What is the Series Expansion of the following function?

Question

I was wondering what the expansion series of the function

$$ f(x) = -\frac{1}{x^3} \cdot \frac{1}{\Gamma(x) \cdot \Gamma(-(\exp(\frac{2}{3}\pi\cdot i))x) \cdot \Gamma(-(\exp(\frac{4}{3}\pi \cdot i))x)} $$ is, at $x = 0$. I'm also interested in the method behind computing the series expansion.
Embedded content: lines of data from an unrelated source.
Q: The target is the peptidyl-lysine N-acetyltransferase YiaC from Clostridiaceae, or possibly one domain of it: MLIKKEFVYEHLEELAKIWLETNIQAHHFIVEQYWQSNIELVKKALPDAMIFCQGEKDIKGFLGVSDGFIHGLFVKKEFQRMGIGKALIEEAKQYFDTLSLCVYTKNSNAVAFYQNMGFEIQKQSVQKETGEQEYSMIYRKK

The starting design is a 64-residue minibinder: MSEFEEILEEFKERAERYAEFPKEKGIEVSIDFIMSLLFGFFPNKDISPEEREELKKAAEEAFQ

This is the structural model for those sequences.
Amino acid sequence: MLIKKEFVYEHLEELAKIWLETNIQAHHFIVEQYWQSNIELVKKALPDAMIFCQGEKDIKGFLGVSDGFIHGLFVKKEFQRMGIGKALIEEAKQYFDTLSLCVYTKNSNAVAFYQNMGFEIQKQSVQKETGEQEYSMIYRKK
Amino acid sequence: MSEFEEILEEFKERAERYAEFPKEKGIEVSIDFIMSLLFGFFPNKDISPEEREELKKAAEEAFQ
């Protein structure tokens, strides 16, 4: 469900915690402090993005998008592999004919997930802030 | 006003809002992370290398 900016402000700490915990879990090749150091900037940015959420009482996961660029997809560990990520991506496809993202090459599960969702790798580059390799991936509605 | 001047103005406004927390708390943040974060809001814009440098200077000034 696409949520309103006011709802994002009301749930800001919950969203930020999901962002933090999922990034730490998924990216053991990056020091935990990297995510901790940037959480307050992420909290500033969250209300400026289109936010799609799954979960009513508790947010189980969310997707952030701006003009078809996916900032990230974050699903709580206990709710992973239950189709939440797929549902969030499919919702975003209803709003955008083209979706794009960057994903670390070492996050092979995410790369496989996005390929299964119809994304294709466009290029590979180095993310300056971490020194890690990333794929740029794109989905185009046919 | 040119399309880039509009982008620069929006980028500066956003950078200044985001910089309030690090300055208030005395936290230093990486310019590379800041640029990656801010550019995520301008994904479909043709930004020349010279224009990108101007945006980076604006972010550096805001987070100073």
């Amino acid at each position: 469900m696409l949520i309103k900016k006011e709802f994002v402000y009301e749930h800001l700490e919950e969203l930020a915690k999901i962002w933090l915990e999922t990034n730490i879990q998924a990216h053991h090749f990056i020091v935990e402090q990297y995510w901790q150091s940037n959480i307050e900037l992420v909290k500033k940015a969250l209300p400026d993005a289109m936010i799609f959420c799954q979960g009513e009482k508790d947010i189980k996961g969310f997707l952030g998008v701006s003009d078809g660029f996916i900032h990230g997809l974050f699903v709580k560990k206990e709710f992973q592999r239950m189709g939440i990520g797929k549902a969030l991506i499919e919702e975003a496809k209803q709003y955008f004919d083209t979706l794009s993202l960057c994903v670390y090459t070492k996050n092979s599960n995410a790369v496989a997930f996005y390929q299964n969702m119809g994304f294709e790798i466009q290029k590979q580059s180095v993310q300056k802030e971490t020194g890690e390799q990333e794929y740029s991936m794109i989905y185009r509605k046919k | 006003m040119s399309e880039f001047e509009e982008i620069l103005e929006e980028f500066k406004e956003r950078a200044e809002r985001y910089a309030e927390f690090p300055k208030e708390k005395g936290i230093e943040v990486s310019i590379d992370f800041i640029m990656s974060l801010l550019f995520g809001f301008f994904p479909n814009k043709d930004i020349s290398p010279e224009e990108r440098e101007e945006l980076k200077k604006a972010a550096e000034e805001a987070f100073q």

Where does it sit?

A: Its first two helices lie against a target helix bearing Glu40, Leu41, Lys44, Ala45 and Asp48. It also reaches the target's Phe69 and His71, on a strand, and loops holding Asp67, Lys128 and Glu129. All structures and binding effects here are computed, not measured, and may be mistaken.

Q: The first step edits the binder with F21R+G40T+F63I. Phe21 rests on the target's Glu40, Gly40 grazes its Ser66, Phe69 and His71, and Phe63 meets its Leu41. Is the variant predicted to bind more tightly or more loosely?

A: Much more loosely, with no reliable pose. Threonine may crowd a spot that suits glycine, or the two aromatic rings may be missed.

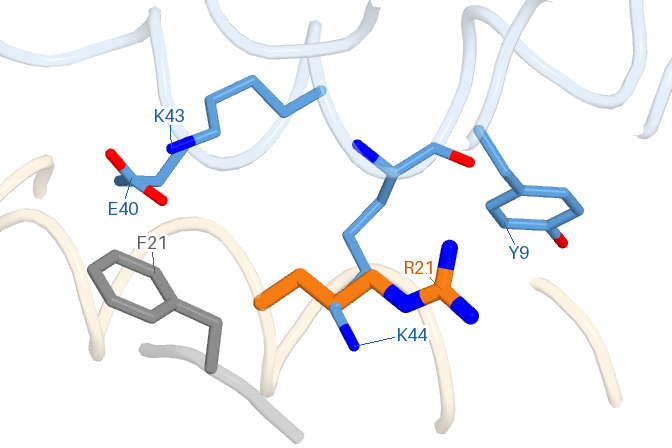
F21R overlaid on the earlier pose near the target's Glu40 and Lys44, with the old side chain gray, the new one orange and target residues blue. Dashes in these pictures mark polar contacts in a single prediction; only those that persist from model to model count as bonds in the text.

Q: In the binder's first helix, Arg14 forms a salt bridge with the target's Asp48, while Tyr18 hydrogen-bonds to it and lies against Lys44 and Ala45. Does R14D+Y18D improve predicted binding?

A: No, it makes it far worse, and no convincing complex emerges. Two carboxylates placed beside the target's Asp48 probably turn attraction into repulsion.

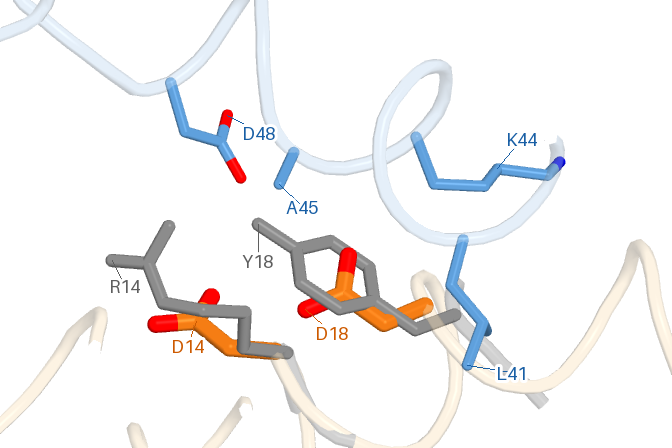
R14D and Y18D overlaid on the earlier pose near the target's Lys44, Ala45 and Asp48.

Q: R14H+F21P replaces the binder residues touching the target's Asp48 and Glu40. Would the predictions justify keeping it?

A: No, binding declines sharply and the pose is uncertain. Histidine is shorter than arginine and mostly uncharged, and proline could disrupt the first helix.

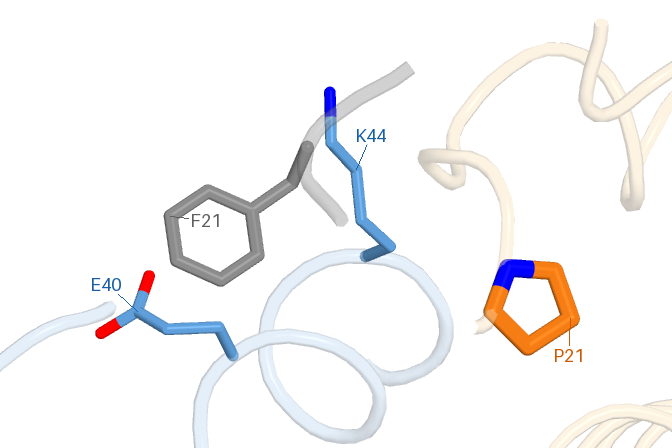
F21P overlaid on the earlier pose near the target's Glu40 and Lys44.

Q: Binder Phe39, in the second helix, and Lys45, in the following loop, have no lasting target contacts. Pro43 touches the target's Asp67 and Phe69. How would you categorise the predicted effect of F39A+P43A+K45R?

You might think: "why don't you just paste this equation in wolframalpha and then see what the expansion series is?" Well, I did exactly that, but wolframalpha couldn't compute it! Does that mean the expansion series doesn't exist or is it more likely that it's just too 'hard' for the computational knowledge engine to find the series?

Thanks,

Max

EDIT For more information: this function is function (27) at this page, when n=3. I offer my apologies for not stating the question well at first.

Answer 1

Mathematica can handle (rather easily) that function. For example, the expansion at x=0 to order 5.

$f(x) = -1-2 \gamma x-2 \gamma ^2 x^2+\displaystyle \frac{1}{6} x^3 \left(-8 \gamma ^3-\psi ^{(2)}(1)\right)-$

$-\displaystyle\frac{1}{3} x^4 \left(\gamma \left(2 \gamma ^3+\psi ^{(2)}(1)\right)\right)+\frac{1}{60} x^5 \left(-16 \gamma ^5-20 \gamma ^2 \psi ^{(2)}(1)+\psi ^{(4)}(1)\right)+O\left(x^6\right)$

(same notation than the one used in Mariano's post).

Answer 2

Up to a constant and a power of $x$, your function is $\frac1{x\Gamma(x)}$. Mathematica tells me that the Taylor series at zero is $$ 1+\gamma x+\left(\frac{\gamma ^2}{2}-\frac{\pi ^2}{12}\right) x^2+\frac{1}{12} x^3 \left(2 \gamma ^3-\gamma \pi ^2-2 \psi ^{(2)}(1)\right)+\frac{x^4 \left(60 \gamma ^4-60 \gamma ^2 \pi ^2+\pi ^4-240 \gamma \psi ^{(2)}(1)\right)}{1440}+\dots$$

($\gamma$ is Euler's constant, and the $\psi$'s are poly-gamma functions.)